Infectious disease officials emphasized that the likelihood of an Ebola infection in New Mexico is exceedingly low, even for people who have visited West African nations where Ebola has killed more than 3,000 people.
“Somebody getting off a plane from Nigeria with a fever is statistically much, much more likely to have malaria or even Dengue (fever) … than Ebola,” said Dr. David Stryker, medical director for infection control for Presbyterian Hospital.
Health officials last week confirmed the first case of Ebola diagnosed in the United States. The illness hospitalized a man who had traveled to Dallas from Liberia, one of at least three West African nations affected by an Ebola outbreak.
“Right now, with the first U.S. case having been confirmed … we will be learning a lot from that investigation,” said Dr.
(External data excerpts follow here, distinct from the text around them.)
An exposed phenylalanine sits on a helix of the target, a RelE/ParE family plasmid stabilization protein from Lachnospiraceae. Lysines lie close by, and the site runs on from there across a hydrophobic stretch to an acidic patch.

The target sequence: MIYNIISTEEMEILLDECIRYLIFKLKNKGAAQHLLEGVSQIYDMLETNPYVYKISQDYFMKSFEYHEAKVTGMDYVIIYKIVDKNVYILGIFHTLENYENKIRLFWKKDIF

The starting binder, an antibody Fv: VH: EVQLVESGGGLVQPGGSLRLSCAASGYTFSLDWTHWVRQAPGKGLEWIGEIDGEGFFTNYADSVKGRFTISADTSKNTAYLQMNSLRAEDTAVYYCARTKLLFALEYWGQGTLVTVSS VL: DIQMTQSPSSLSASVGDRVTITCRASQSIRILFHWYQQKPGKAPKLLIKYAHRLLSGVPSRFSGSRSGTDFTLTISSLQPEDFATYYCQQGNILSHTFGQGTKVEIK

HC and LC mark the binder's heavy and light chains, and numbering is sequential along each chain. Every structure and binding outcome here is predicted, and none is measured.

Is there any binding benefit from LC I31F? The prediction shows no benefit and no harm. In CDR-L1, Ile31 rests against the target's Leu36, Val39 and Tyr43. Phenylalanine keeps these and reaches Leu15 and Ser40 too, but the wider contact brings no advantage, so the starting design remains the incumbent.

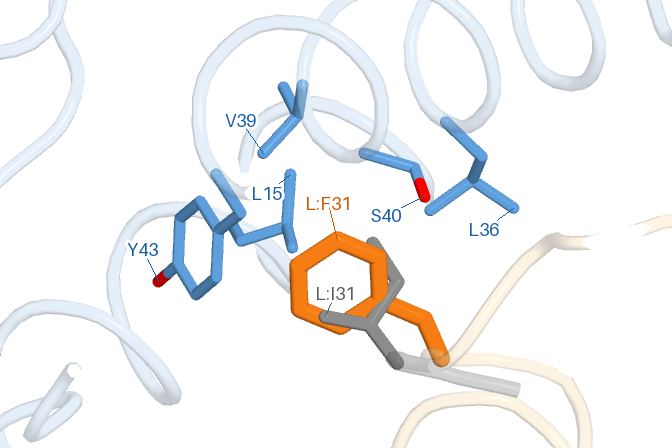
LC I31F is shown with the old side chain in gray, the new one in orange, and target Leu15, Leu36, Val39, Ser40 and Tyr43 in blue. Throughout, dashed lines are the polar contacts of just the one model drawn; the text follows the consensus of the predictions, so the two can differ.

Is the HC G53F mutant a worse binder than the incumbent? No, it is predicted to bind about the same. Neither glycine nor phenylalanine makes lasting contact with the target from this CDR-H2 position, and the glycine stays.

Joan Baumbach, New Mexico’s deputy epidemiologist. “People are learning together and modifying guidelines as needed.”
The Centers for Disease Control and Prevention has issued a screening tool to help medical personnel assess the possibility that a patient is infected with the viral illness, she said.
A key indication is travel to the West African nations of Liberia, Sierra Leone and Guinea within 21 days of the onset of symptoms.
“Just that, in and of itself, is a very important screening criteria,” Baumbach said.
Symptoms of Ebola virus disease include high fever, severe headache, muscle or abdominal pain, vomiting, diarrhea and unexplained bleeding.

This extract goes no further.